Die rotzigen und oft genug einfach unsinnigen Dialoge helfen auch nicht gerade.

So daneben die Story und die schauspielerischen Leistungen auch sind, zumindest wird sie Sache nicht langweilig. Die Handlung schreitet rasch voran, schüttet den Zuschauer mit Twists zu und zumindest ein gewisses „WTF?“-Gefühl hält einen bei Laune (je mehr, je länger der Film dauert). Etwas gewöhnungsbedürftig ist allerdings die hiesige Angewohnheit, den Filmapparat öfters mal schräg in die Gegend zu stellen, was (besonders in Verbindung mit kurzen Kamerafahrten und Zooms) zwar ein hübsches Gefühl von Unbehagen und Desorientierung verursacht (was ja durchaus zur Handlung passt), aber alles in allem halt doch etwas zu viel des Guten ist. Man kann auch übertreiben. (Uneingeschränkt wunderbar fand ich aber den kurzen Zoom auf Kesslers Gesicht, als der seinen Unterling bedroht.) Ein paar Pyroeffekte und Verfolgungsjagden (eine gar mit dem Helikopter) gibt’s auch, ganz nett, aber nichts Aussergewöhnliches.

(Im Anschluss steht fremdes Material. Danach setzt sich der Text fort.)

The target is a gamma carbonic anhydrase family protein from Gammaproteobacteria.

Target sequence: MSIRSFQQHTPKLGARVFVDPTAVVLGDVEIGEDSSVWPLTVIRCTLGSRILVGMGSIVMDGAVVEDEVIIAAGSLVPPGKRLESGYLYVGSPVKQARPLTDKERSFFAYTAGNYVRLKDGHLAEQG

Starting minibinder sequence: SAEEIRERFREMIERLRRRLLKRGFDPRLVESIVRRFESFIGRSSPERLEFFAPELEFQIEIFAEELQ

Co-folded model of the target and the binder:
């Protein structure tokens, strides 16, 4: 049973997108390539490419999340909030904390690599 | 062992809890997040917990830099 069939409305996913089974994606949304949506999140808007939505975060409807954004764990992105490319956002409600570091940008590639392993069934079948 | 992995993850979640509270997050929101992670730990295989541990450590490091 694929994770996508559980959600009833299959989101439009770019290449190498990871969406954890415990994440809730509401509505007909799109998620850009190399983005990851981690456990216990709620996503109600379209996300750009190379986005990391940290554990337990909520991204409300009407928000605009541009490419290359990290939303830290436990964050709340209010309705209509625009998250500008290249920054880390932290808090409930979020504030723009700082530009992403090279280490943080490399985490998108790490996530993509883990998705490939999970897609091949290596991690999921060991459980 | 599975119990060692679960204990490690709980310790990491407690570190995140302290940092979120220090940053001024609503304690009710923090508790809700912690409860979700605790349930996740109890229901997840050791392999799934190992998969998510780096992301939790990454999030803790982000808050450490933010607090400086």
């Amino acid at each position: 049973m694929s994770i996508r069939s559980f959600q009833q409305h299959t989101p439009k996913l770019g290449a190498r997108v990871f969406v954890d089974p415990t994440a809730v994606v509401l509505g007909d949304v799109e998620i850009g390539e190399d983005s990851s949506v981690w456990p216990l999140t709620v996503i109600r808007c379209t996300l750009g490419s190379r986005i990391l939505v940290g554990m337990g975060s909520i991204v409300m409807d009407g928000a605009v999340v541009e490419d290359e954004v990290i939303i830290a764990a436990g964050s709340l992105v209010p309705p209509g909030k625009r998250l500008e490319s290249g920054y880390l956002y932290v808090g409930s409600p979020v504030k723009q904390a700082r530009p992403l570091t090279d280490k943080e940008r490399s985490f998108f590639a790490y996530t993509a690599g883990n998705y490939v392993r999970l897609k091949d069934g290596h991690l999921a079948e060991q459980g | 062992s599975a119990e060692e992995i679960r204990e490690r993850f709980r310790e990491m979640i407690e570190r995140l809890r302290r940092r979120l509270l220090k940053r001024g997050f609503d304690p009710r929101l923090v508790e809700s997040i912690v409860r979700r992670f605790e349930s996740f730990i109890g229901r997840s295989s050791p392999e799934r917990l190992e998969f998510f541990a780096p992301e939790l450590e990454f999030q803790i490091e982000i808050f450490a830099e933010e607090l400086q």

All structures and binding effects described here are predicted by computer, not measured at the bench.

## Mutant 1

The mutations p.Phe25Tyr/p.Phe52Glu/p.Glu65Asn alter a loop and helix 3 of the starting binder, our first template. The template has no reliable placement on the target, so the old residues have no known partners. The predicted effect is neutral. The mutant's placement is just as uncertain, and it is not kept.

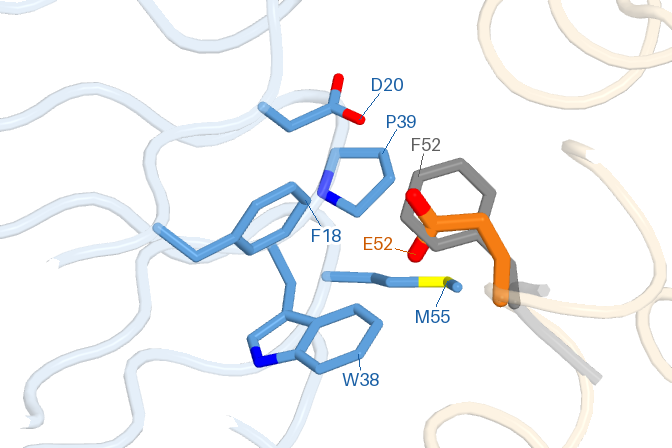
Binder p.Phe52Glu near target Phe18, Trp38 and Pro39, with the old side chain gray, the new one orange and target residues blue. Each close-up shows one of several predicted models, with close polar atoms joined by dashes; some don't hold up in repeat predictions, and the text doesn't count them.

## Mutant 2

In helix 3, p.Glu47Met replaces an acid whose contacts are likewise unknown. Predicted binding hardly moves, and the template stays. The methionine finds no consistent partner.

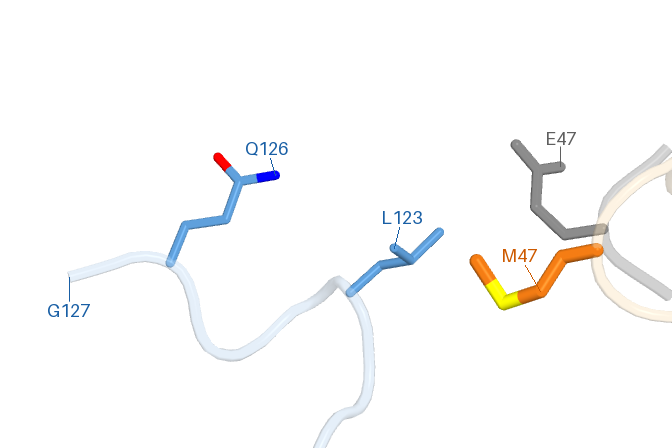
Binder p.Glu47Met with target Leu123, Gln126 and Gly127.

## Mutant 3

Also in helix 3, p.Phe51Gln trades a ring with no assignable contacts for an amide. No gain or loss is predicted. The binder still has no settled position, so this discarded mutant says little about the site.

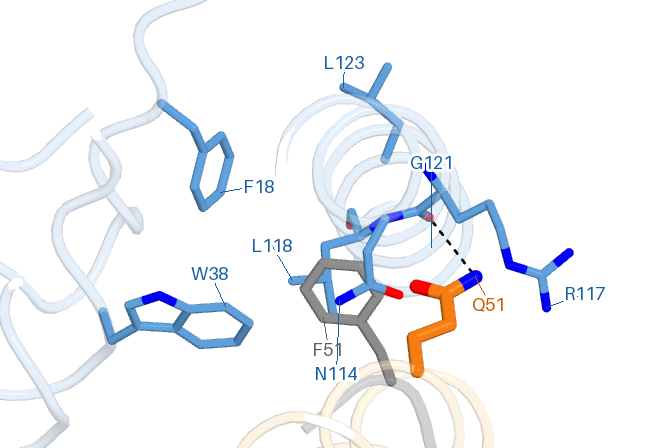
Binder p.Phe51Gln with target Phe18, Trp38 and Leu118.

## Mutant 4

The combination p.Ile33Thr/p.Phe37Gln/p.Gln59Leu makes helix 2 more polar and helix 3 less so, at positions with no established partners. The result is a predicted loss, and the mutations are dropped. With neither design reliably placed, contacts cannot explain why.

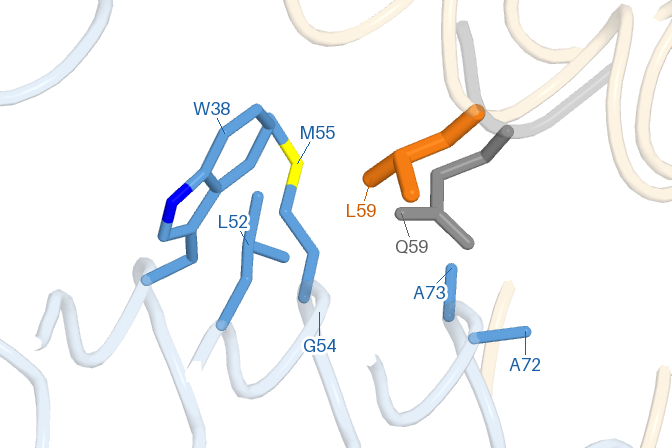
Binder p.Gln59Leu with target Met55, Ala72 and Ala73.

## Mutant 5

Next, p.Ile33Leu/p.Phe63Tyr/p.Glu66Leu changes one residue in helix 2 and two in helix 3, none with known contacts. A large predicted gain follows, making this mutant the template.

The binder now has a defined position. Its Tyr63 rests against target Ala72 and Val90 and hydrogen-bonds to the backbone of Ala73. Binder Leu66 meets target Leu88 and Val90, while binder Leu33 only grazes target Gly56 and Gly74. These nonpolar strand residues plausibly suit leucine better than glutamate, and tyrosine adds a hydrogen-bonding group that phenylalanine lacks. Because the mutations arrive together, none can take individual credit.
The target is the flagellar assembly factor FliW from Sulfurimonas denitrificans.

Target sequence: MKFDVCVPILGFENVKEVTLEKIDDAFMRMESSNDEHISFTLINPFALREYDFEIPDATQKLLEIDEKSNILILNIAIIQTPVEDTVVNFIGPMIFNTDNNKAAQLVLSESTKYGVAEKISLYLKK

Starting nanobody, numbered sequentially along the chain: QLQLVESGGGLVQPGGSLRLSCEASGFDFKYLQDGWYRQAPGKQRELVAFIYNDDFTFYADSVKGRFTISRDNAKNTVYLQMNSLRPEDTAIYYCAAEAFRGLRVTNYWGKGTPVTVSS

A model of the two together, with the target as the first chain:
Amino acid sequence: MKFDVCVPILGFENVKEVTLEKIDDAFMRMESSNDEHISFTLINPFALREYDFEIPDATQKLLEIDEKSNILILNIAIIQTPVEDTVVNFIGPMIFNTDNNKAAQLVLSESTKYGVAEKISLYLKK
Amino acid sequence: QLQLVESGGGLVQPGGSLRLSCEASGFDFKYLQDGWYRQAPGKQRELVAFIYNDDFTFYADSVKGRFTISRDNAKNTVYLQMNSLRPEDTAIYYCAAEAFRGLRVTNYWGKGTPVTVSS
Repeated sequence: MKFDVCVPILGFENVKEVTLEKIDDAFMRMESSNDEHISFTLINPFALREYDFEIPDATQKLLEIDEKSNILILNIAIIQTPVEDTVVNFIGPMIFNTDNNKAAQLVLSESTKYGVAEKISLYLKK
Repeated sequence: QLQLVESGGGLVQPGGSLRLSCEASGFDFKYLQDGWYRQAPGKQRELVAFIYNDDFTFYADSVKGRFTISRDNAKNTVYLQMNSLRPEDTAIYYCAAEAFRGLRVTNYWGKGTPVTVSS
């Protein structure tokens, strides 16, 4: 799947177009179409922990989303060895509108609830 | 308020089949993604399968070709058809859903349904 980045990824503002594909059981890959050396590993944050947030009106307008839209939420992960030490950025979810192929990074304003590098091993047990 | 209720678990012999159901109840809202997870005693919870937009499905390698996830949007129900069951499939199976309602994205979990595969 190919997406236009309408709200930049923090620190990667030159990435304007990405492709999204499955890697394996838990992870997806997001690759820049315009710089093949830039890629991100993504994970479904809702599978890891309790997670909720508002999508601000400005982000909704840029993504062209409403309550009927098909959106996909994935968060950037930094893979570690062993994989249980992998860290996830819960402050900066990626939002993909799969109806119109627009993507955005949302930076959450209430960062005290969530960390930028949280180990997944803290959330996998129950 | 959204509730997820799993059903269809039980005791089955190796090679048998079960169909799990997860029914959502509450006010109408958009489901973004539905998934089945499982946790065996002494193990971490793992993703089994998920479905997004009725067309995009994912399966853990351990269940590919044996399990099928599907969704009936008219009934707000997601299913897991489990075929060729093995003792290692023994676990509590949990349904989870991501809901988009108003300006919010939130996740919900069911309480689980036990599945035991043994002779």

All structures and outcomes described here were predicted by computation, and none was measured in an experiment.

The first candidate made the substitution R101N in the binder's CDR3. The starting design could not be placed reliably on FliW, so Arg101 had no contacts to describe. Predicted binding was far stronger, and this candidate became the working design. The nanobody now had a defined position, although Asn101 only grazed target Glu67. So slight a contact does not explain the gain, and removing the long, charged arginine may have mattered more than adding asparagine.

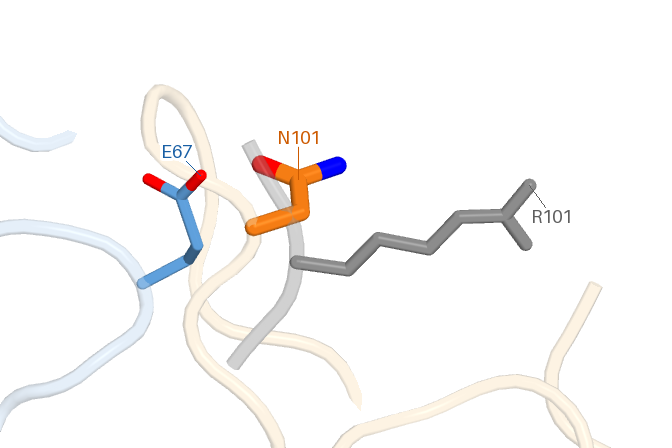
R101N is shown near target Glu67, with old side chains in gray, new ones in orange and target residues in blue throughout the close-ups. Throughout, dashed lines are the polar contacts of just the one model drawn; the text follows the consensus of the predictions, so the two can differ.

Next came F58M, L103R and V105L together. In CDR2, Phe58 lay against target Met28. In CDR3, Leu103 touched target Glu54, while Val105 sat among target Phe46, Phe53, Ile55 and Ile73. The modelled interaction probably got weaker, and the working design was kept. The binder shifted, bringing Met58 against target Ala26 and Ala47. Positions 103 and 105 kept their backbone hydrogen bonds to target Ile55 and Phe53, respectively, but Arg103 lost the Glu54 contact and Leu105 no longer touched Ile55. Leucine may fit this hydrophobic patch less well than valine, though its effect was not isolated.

So richtig im Gedächtnis bleibt einem schlussendlich die Nuttenparade im Rotlichtviertel Berlins: Nackte Brüste, Kerle in Dessous und Orgien allüberall, dazu eine versuchte Entführung, bei der schräge Kamera, Schattenspiele und Tempo zusammenkommen und die rasanteste Sequenz des Filmes bilden. Der singuläre und durchgeknallte Höhepunkt des Filmes, an den der Rest leider nicht anschliessen kann.
Unvergesslich auch der Score von Syrewicz („The Lair of the White Worm“, „Extreme Ops“), allerdings nur aufgrund seiner Qualitäten als Folterinstrument: Ich hab selten ein derart abscheuliches Synthie-Gedudel wie hier gehört. Aber, zugegeben, teils bringt der Herr Komponist auch erträgliche bis ganz nette, witzige (vor allem in Verbindung mit Marschmusik-Anleihen) Töne zustande.

Fazit: „Der 4 ½ Billionen Dollar-Vertrag“ (Argh!) ist ein durchwachsenes Werk. Wirklich gut ist er auf keinen Fall, so *richtig* abgrundtief schlecht ist er aber auch nicht. (Zumindest zu Beginn und auch danach langweilt man sich wenigstens nicht gross.) Er kommt bis zu einem gewissen Grade durchaus als Trash durch (das miserable Schauspiel, der Klein-Mäxchen-Plan der Bösewichter, die schrägen Szenen im übertragenen und wortwörtlichen Sinne), bleibt schlussendlich aber einfach zu blah, um eine Trashgranate zu sein. Kann man sich mal ansehen, aber ein must see für Trashologen ist der Streifen nicht. (Dann schon eher „The Prophecy“.)